Loin d’être une régression sur le plan écologique, cette reconnexion s’accompagne d’habitats naturels rares et de paysages uniques entre terre et mer. Cette renaissance confère à la lagune une richesse et des fonctions écologiques d’intérêt national et européen.

Ni tout à fait terrestres et pas vraiment marins, tantôt à l’air libre, tantôt recouverts par l’océan, les prés salés paraissent silencieux et déserts. Pourtant il n’en est rien, à mare basse, de nombreux oiseaux et insectes s’affairent en toute discrétion. Et quelques heures plus tard, à l’occasion de la marée haute, mollusques, vers et crustacés s’activent sous l’eau. Ainsi, les prés salés font partie des écosystèmes les plus productifs au monde et cette très forte productivité, notamment en phyto et zooplancton, les place à la base de chaînes alimentaires océaniques.

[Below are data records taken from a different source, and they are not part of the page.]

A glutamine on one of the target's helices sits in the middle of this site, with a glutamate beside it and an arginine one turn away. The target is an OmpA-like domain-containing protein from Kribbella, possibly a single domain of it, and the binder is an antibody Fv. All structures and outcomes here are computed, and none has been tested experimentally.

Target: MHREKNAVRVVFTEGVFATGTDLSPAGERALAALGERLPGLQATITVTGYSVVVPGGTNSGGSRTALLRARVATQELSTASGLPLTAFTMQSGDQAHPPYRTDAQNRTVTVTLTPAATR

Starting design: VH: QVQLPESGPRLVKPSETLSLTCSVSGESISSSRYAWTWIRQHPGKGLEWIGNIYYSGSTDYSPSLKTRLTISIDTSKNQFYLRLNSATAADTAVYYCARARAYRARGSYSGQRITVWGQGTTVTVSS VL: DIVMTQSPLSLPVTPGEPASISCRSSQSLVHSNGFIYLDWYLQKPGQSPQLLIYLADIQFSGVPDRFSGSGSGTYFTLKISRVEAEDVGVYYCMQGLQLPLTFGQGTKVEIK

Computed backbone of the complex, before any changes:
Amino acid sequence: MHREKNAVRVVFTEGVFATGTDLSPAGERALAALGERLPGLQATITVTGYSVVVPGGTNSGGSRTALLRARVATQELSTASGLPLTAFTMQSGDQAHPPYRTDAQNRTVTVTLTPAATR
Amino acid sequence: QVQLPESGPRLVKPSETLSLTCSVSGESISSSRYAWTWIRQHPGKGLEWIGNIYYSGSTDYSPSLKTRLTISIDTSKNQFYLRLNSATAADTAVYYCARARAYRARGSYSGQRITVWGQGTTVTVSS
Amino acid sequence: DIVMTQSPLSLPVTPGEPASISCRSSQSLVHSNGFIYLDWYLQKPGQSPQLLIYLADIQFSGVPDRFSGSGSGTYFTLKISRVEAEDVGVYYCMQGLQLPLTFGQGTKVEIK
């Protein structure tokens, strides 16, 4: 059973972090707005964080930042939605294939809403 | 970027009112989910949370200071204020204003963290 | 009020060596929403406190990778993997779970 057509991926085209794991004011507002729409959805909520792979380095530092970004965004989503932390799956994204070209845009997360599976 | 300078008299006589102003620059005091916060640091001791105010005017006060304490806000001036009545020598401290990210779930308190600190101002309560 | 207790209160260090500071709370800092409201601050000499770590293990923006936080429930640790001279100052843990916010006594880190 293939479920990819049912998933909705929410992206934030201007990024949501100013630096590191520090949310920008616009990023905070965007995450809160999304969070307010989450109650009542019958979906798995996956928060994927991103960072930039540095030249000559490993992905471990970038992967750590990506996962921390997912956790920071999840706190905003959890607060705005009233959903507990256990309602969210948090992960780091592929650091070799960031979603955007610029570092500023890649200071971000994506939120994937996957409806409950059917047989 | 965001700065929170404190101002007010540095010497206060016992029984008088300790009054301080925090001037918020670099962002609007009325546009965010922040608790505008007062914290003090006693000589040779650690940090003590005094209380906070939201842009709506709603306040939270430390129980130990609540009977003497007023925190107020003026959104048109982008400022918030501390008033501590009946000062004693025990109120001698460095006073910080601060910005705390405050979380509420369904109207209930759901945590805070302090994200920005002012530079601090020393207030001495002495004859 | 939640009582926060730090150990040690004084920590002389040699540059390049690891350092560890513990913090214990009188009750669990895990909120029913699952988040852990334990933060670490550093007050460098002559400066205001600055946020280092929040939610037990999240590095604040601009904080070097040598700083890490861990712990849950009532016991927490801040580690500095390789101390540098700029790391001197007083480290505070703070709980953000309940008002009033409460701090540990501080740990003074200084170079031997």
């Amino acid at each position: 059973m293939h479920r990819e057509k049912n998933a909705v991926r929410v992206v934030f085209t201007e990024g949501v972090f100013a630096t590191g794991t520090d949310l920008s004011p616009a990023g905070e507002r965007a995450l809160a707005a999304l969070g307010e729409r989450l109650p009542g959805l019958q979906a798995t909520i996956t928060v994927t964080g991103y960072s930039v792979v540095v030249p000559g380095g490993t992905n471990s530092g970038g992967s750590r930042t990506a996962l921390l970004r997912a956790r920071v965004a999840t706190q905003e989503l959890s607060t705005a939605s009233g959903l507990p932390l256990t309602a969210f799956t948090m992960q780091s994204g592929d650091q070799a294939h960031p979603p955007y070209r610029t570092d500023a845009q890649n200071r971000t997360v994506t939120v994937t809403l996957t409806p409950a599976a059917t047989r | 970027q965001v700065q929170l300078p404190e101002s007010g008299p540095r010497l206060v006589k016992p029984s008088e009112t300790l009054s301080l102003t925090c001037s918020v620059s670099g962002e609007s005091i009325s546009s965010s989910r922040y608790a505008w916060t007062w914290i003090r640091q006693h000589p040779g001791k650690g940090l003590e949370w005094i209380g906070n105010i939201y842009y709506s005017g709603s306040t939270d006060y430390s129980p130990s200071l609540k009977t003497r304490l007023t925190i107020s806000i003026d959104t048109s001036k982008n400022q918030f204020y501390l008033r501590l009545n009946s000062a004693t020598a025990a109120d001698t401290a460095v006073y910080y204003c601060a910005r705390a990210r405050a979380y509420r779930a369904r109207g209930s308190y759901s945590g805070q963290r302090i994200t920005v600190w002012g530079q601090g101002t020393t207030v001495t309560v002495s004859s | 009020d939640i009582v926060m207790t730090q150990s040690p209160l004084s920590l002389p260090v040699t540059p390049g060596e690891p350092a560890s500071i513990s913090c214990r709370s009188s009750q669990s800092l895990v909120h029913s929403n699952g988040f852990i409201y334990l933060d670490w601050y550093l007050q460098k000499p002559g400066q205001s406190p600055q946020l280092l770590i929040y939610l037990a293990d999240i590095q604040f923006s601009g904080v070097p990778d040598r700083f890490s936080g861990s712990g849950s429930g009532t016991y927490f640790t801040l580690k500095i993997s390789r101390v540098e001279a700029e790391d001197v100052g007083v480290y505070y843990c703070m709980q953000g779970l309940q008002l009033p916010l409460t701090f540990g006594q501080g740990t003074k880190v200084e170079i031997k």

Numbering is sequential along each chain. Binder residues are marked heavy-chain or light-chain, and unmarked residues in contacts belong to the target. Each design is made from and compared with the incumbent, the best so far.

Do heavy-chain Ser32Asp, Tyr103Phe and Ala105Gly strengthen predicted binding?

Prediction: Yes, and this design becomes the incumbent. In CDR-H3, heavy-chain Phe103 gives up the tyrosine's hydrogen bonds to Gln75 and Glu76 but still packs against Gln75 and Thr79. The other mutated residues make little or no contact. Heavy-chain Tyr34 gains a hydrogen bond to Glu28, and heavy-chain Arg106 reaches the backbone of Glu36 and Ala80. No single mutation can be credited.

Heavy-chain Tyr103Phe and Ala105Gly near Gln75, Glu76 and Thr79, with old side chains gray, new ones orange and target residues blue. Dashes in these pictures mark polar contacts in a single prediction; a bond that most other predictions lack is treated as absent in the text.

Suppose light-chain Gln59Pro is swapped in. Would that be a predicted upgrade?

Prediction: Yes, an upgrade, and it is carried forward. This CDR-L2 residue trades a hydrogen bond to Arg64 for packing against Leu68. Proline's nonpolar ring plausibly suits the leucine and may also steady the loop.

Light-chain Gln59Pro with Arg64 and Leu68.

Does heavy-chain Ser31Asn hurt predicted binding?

Pour ce qui est des insectes, ce n’est évidemment pas le type de milieu dans lequel on pourrait s’attendre à les trouver. Et pourtant, quelques espèces très spécialisées y vivent comme par exemple le rare Criquet des salines. L’espèce a développé de telles capacités face aux contraintes du milieu qu’il lui est possible de rester immergée plusieurs heures sous l’eau salée à marée haute ! Quelques chenilles de micro-lépidoptères sont aussi connues pour se développer sur différents végétaux du pré salé. Et l’une d’entre elles, qui vit sur les salicornes, va passer la dernière partie de sa croissance dans un terrier garni de soies creusé dans la vase, celle-ci étant bien sûr recouverte par la marée haute deux fois par jour…

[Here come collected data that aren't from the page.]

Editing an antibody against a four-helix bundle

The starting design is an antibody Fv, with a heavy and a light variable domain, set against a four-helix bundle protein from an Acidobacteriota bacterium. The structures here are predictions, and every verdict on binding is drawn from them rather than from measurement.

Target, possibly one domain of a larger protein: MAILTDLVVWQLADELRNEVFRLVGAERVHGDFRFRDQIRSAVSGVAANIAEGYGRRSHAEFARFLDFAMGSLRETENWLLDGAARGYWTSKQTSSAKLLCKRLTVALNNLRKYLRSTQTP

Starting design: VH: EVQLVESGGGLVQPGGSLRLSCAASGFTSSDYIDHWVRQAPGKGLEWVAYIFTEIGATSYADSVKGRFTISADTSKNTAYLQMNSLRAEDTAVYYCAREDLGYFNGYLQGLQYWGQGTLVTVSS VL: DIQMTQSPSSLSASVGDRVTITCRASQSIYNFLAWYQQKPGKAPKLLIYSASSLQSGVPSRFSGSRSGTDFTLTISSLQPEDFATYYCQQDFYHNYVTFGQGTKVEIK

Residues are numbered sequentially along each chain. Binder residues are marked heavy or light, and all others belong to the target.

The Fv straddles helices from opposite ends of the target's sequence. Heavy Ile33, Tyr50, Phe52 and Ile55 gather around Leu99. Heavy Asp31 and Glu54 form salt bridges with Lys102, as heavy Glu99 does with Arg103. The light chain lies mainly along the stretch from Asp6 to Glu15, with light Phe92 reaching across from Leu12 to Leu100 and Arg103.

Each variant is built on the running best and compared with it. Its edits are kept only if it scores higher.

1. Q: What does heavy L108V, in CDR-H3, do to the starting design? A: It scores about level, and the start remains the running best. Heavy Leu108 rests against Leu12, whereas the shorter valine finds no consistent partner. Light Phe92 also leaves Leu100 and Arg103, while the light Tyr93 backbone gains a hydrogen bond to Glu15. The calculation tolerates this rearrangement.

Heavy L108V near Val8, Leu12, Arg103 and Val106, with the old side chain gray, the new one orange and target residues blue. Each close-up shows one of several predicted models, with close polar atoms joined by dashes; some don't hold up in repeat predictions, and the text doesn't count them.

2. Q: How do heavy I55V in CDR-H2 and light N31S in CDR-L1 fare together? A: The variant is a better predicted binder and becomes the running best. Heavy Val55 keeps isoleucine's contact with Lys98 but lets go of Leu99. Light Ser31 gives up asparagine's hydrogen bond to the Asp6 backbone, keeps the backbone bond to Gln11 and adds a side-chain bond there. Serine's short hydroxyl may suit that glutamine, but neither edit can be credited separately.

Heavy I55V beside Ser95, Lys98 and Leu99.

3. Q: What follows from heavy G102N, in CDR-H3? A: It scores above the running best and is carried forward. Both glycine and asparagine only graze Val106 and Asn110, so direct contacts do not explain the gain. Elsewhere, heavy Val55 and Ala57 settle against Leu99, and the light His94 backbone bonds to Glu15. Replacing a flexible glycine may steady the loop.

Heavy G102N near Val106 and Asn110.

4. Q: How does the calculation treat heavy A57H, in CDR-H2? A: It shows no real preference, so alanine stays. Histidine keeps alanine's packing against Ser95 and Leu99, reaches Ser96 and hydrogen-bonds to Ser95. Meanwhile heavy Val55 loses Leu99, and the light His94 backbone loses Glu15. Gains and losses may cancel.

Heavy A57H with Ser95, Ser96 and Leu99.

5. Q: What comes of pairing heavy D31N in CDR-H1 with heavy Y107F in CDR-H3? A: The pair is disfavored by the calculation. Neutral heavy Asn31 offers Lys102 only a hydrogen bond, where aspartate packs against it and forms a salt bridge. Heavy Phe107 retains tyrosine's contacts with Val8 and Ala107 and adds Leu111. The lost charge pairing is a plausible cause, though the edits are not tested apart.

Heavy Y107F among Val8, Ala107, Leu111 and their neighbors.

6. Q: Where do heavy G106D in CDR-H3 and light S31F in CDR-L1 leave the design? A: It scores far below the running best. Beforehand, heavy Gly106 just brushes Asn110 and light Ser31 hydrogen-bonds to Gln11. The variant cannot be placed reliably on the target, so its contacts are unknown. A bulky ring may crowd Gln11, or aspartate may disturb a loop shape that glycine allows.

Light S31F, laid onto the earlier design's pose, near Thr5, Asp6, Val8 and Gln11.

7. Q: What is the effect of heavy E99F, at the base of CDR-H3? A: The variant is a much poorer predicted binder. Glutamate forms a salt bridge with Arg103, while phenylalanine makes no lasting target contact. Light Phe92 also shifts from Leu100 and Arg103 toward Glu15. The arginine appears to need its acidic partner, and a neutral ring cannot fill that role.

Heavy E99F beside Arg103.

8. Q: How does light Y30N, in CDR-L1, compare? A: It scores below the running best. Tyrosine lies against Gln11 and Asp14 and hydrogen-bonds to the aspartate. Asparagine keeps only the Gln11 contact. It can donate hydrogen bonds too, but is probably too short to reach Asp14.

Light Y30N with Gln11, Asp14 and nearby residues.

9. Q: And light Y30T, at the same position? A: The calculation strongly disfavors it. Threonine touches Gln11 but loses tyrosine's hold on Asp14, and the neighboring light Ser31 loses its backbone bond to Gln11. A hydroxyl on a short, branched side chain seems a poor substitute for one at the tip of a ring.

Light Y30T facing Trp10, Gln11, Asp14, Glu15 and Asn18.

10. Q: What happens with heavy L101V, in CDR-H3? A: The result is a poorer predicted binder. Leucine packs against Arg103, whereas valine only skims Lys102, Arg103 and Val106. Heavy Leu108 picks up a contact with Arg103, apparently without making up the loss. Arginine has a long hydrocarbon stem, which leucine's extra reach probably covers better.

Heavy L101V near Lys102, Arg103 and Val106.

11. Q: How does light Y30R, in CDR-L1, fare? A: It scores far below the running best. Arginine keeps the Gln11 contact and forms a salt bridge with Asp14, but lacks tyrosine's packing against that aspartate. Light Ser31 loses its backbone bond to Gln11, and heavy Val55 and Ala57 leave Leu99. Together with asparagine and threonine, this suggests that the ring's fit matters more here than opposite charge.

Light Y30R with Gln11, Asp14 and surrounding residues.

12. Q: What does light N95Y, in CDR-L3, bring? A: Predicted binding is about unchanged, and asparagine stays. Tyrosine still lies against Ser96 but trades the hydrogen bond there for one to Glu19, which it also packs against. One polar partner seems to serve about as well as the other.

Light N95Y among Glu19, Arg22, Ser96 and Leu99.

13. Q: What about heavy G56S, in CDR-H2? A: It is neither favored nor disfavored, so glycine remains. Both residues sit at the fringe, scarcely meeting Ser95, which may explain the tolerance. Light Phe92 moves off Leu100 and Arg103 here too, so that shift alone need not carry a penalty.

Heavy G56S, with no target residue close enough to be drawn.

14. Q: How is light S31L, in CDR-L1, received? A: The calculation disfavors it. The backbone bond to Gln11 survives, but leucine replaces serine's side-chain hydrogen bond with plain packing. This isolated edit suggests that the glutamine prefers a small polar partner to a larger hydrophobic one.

Les prés salés sont des espaces bien connus pour la fraie, l’alimentation et la croissance des poissons marins. En effet, les alevins profitent de l’extraordinaire productivité des prés salés de la lagune pour se développer. Les jeunes des espèces planctonivores comme les mulets ou les athérines feront ensuite le régal de prédateurs tels que les bars.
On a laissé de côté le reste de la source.